Required work: When the line containing "A lysine on" is reached, include it and end there; set down verbatim every line before it, starting at the top of the records.

Extracted material:
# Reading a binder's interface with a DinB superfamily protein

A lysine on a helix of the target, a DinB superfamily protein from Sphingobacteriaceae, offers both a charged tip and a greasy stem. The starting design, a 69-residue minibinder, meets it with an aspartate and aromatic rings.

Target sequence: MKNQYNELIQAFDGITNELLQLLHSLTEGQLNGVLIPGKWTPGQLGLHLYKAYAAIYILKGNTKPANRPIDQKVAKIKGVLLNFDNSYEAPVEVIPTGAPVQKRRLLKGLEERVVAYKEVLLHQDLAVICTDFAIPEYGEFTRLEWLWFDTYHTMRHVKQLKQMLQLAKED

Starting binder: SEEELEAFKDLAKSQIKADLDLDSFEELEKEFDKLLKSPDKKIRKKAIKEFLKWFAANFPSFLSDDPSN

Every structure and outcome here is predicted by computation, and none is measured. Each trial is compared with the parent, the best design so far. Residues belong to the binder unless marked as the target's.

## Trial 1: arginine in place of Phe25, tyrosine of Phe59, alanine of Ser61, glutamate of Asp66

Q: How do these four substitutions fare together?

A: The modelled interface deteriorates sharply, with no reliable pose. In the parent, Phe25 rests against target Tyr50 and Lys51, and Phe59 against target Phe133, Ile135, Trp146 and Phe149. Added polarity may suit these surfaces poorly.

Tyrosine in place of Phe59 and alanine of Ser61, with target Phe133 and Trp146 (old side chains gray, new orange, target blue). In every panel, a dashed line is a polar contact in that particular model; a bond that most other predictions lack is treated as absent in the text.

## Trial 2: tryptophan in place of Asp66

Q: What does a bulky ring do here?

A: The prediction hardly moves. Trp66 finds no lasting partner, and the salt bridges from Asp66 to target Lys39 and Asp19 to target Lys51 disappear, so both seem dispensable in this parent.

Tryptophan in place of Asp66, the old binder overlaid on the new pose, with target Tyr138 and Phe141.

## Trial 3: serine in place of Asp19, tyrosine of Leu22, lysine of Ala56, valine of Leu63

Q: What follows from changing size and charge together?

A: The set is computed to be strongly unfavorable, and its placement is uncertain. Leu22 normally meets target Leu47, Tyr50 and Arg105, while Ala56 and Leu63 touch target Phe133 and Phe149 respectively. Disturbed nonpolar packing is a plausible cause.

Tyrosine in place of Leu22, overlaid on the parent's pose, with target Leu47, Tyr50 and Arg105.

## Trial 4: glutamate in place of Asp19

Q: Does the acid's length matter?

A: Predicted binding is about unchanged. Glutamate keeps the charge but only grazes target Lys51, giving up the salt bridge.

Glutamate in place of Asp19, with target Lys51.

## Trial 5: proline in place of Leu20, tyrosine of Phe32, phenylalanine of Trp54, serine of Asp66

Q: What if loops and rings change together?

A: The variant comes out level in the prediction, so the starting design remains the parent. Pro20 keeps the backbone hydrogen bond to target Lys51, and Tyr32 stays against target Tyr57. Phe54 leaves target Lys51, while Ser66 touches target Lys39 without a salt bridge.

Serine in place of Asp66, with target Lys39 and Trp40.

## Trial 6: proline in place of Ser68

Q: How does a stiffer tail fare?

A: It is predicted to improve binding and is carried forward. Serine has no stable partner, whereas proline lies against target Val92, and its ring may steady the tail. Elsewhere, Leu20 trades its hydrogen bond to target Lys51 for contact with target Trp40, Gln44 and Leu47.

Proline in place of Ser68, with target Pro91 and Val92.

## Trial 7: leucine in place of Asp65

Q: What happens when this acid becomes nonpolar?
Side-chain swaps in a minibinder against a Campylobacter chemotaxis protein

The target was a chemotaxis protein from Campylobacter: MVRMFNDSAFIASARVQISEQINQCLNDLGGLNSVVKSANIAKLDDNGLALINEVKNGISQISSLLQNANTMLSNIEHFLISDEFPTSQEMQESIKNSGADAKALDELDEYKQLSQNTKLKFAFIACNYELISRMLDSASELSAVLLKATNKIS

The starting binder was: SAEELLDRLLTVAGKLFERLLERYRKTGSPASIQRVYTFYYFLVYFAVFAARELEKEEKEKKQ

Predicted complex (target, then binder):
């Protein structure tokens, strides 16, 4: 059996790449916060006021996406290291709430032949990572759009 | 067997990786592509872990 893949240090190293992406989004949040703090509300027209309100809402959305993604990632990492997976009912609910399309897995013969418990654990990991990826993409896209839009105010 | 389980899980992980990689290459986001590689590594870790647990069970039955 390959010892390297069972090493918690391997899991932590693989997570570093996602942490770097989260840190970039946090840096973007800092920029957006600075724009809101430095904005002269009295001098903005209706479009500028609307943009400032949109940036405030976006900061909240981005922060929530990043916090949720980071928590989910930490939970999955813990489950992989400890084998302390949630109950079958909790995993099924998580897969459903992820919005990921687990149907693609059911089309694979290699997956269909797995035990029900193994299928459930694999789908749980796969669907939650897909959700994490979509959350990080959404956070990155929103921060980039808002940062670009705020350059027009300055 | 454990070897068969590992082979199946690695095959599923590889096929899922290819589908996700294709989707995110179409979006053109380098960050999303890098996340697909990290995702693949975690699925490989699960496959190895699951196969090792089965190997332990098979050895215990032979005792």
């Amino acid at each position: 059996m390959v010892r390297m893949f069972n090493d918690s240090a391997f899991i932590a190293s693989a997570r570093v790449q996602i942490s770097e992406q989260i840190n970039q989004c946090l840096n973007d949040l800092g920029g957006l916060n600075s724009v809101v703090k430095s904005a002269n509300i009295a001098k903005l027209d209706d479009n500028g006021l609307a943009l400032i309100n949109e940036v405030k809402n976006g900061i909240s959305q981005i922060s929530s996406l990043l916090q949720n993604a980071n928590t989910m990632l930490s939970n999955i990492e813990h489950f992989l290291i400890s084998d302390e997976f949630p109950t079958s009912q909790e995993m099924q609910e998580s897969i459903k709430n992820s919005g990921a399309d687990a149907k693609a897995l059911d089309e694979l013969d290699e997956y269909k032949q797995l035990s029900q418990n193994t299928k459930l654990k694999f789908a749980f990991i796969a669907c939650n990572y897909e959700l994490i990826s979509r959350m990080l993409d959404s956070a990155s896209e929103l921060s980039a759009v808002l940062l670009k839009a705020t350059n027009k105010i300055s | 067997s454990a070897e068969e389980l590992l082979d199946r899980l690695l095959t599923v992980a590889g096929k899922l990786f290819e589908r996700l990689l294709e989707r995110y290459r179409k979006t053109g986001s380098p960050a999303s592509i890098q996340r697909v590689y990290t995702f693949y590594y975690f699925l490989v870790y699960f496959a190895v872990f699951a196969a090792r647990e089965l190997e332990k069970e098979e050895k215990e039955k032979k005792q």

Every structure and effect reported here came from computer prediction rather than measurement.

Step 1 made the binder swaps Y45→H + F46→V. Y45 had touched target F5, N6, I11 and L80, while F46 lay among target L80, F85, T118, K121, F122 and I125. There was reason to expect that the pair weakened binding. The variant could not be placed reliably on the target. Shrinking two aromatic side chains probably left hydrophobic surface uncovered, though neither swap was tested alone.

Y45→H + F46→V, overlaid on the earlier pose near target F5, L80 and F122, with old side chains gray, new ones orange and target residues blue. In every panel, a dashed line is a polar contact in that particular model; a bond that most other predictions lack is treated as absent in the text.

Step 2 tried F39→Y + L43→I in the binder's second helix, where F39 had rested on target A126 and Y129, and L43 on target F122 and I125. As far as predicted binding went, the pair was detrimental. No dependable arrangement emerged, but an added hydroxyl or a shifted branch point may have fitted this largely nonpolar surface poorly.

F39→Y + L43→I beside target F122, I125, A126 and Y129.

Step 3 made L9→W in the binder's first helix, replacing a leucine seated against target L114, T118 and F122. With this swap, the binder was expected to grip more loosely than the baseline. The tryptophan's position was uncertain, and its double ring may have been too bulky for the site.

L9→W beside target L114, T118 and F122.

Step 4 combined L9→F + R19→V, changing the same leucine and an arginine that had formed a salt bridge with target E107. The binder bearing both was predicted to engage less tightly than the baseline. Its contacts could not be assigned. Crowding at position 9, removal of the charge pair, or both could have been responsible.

Response:
# Reading a binder's interface with a DinB superfamily protein

A lysine on a helix of the target, a DinB superfamily protein from Sphingobacteriaceae, offers both a charged tip and a greasy stem. The starting design, a 69-residue minibinder, meets it with an aspartate and aromatic rings.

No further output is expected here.